Intriguingly, a recent meta-analysis of multiple population-based studies revealed a significantly lower prevalence of ERM in current smokers compared to non-smokers, while no significant difference was found between past and non-smokers[33]. The mechanisms of lower ERM prevalence among current smokers remains unclear. Since ERM develops mostly in eyes with PVD, we speculate that continued smoking may prevent ERM formation possibly through its inhibitory effects on PVD, although a larger sample size is necessary to confirm the hypothesis.

The other issue raised by the present study is the role of gender for PVD progression. In literature, several studies using biomicroscopy and ultrasonography have reported an association between female gender and higher PVD prevalence[12,15,31], while another study has reported no difference in PVD prevalence between men and women[30]. A recent study using SS-OCT has confirmed higher PVD stages in female eyes, which is consistent with our univariable analysis results[13]. Our results based on multivariable analysis unexpectedly suggested a confounding effect of smoking status in which current smokers are dominantly male. To eliminate the confounding effect by smoking status, analyses were performed in current, past, and non-smokers, separately.
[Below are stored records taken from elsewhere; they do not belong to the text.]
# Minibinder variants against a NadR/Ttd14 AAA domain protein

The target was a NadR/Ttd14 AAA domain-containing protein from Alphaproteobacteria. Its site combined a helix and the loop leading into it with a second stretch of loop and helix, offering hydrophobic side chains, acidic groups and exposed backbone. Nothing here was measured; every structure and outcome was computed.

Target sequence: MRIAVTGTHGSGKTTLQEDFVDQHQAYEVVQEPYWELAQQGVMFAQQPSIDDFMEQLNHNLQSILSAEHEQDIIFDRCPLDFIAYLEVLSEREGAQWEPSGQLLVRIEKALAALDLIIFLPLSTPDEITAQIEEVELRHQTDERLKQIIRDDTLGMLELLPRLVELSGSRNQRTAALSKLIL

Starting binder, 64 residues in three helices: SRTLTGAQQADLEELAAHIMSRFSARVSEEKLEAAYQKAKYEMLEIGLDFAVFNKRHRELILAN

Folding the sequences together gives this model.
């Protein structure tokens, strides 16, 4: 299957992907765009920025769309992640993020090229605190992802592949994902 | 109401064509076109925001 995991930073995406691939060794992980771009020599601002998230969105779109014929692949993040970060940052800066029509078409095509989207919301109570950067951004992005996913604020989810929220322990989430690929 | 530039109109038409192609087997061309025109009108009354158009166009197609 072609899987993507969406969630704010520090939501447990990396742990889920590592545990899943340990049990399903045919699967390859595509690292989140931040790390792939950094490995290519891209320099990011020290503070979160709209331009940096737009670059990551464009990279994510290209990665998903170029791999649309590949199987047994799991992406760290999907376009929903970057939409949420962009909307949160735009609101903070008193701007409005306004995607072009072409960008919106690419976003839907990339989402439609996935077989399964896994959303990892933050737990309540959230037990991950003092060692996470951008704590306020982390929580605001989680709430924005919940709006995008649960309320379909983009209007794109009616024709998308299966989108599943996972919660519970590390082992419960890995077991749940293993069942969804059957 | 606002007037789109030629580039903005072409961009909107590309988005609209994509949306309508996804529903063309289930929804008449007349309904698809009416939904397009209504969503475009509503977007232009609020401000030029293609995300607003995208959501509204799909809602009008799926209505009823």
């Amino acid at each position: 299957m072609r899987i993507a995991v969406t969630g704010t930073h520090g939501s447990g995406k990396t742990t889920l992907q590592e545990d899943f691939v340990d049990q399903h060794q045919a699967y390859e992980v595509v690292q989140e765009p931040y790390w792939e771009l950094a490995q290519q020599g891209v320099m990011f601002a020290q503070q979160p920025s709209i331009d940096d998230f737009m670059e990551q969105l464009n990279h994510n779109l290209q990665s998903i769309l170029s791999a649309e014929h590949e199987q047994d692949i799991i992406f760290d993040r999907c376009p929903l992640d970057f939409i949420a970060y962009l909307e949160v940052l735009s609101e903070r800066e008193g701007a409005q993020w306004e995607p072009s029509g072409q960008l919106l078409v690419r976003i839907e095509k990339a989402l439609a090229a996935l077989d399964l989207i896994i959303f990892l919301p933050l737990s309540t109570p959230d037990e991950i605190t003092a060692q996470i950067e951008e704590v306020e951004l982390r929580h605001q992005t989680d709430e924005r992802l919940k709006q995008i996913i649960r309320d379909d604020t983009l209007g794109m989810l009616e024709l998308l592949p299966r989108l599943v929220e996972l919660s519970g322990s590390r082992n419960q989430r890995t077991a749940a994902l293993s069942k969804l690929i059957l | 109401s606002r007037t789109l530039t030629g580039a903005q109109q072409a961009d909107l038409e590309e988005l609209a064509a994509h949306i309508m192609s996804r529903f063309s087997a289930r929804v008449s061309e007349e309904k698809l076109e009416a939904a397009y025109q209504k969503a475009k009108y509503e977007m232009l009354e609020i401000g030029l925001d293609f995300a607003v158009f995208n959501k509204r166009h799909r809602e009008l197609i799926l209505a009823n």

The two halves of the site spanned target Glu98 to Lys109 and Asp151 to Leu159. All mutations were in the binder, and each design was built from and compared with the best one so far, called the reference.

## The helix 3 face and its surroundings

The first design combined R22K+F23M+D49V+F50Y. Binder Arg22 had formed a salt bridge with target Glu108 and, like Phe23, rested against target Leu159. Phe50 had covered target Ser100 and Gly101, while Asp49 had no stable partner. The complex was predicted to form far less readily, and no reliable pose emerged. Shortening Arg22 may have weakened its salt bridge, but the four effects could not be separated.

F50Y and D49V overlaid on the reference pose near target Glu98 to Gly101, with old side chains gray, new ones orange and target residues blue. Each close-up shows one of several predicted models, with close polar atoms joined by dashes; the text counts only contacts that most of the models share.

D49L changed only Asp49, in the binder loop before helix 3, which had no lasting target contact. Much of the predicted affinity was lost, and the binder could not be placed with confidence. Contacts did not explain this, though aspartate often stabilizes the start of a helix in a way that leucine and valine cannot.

In each subgroup, there was no significant association between gender and PVD stages. The conflicting results among different studies may be due to different age groups of the subjects. In two studies (i.e. this study and a previous one[30]) in which no significant effect of gender on PVD was observed, the participants were older than those enrolled in the other studies[12,15,31]. In addition, a recent study compared the area size of vitreomacular attachment between male and female, and disclosed that a significantly smaller area size was observed in females. The study also showed that the gender effect became smaller in older age groups[34]. It suggests that PVD may progress earlier in females than in males, and PVD may be similarly at the final stage in both genders when evaluated in the age of ≧ 65 years old.

There have been various reports on the relationship between DM and PVD. In a population-based study, DM was determined not to be a predisposing factor for PVD[14]. On the other hand, another study reported that DM increases the area of vitreoretinal adhesions[35]. In response, a recent study reported that the presence or absence of DR, but not existence of DM alone, was the determining factor for PVD progression[5]. This present study, in which eyes with DR were excluded, indicates that DM without DR is unlikely to have an effect on PVD.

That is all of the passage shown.